- **What is expected**
Your answer must be the lines of the entries below, exactly as written, from the first line through the line containing "structure tokens, strides".

Collected data entries
>>

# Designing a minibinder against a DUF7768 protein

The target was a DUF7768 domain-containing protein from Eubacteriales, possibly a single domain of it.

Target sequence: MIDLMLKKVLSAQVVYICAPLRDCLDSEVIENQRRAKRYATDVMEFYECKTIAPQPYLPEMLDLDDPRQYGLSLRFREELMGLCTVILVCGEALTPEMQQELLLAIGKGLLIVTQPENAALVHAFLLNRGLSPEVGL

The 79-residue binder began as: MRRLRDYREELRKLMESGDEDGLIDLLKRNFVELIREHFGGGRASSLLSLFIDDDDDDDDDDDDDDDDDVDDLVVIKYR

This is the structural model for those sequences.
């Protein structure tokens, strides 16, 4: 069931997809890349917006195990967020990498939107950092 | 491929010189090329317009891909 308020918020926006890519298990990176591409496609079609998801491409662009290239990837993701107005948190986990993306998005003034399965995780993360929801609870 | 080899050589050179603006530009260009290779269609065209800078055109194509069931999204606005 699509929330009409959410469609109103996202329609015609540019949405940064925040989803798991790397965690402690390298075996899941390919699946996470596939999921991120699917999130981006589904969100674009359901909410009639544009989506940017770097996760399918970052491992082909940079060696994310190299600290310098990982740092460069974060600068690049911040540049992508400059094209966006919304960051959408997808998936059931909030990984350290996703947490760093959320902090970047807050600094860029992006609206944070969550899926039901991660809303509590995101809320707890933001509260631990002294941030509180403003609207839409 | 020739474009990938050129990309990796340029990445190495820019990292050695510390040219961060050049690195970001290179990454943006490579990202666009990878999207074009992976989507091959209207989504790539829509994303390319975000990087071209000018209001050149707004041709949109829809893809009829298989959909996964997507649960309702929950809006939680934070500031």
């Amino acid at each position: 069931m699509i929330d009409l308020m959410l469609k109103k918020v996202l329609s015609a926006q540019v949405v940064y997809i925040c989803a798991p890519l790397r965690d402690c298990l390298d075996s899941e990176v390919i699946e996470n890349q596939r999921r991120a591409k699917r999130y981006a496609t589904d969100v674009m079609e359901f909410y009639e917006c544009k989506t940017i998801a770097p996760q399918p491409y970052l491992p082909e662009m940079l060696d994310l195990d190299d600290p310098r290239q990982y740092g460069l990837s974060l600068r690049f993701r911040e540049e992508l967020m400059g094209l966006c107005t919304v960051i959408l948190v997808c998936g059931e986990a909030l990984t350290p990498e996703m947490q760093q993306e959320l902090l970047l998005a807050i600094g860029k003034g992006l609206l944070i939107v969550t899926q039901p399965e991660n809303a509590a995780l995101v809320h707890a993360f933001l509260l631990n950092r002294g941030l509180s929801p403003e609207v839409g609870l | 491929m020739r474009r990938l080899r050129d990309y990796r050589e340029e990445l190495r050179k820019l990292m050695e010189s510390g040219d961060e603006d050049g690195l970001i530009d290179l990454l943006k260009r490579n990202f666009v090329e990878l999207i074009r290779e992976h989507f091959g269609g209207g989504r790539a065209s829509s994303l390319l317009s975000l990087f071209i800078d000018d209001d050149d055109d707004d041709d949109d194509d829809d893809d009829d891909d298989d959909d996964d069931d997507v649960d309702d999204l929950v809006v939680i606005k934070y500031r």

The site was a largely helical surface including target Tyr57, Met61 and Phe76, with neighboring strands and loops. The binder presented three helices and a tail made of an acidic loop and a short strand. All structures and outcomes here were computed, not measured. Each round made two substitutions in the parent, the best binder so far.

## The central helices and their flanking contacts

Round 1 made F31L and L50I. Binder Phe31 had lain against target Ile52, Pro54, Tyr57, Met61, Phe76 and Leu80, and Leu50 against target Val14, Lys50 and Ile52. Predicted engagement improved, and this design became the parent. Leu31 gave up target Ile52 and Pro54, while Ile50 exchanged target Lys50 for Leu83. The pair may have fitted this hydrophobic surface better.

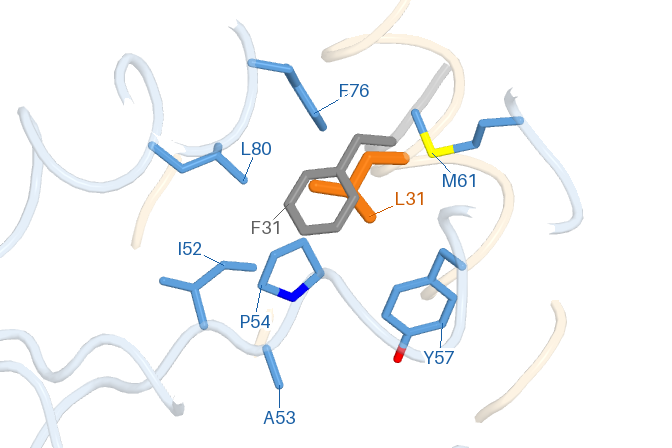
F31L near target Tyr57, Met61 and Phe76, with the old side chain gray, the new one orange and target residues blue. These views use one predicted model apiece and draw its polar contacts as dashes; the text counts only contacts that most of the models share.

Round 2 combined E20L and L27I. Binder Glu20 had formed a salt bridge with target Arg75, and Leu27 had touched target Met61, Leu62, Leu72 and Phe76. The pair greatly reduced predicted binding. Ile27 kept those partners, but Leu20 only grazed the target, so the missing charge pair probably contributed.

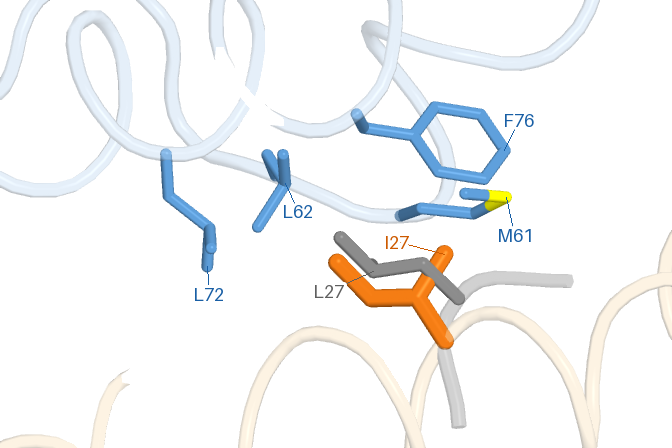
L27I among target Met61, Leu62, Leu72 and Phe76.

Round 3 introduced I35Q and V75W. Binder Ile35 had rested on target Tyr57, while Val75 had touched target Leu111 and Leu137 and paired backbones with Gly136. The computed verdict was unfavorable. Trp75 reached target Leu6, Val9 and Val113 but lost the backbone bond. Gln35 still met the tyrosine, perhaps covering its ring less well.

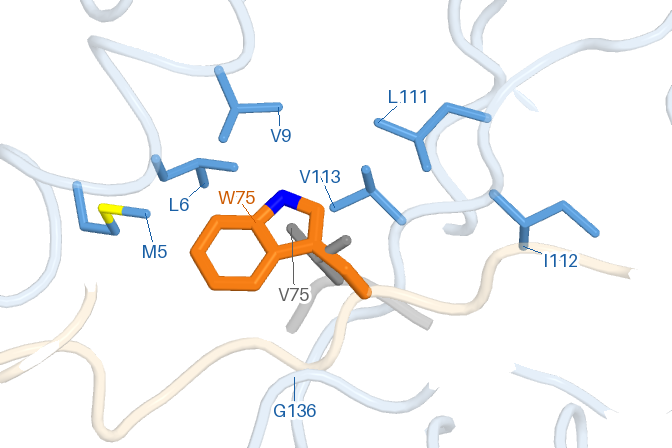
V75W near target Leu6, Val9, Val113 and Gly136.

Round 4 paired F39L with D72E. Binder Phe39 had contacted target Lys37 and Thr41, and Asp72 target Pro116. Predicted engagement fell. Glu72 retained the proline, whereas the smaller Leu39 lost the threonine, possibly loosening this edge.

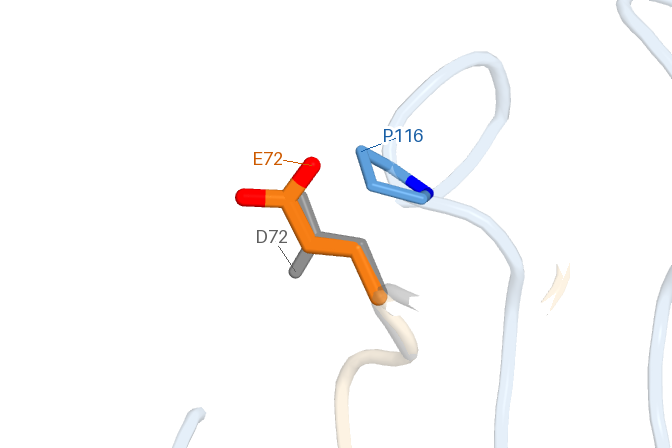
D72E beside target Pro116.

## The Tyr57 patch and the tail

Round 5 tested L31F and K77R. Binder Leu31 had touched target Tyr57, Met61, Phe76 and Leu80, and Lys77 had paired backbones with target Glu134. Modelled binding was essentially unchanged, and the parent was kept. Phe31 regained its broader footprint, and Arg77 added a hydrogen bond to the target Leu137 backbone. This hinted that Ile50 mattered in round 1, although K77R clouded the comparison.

<<

- **Answer for the task**
# Designing a minibinder against a DUF7768 protein

The target was a DUF7768 domain-containing protein from Eubacteriales, possibly a single domain of it.

Target sequence: MIDLMLKKVLSAQVVYICAPLRDCLDSEVIENQRRAKRYATDVMEFYECKTIAPQPYLPEMLDLDDPRQYGLSLRFREELMGLCTVILVCGEALTPEMQQELLLAIGKGLLIVTQPENAALVHAFLLNRGLSPEVGL

The 79-residue binder began as: MRRLRDYREELRKLMESGDEDGLIDLLKRNFVELIREHFGGGRASSLLSLFIDDDDDDDDDDDDDDDDDVDDLVVIKYR

This is the structural model for those sequences.
């Protein structure tokens, strides 16, 4: 069931997809890349917006195990967020990498939107950092 | 491929010189090329317009891909 308020918020926006890519298990990176591409496609079609998801491409662009290239990837993701107005948190986990993306998005003034399965995780993360929801609870 | 080899050589050179603006530009260009290779269609065209800078055109194509069931999204606005 699509929330009409959410469609109103996202329609015609540019949405940064925040989803798991790397965690402690390298075996899941390919699946996470596939999921991120699917999130981006589904969100674009359901909410009639544009989506940017770097996760399918970052491992082909940079060696994310190299600290310098990982740092460069974060600068690049911040540049992508400059094209966006919304960051959408997808998936059931909030990984350290996703947490760093959320902090970047807050600094860029992006609206944070969550899926039901991660809303509590995101809320707890933001509260631990002294941030509180403003609207839409 | 020739474009990938050129990309990796340029990445190495820019990292050695510390040219961060050049690195970001290179990454943006490579990202666009990878999207074009992976989507091959209207989504790539829509994303390319975000990087071209000018209001050149707004041709949109829809893809009829298989959909996964997507649960309702929950809006939680934070500031």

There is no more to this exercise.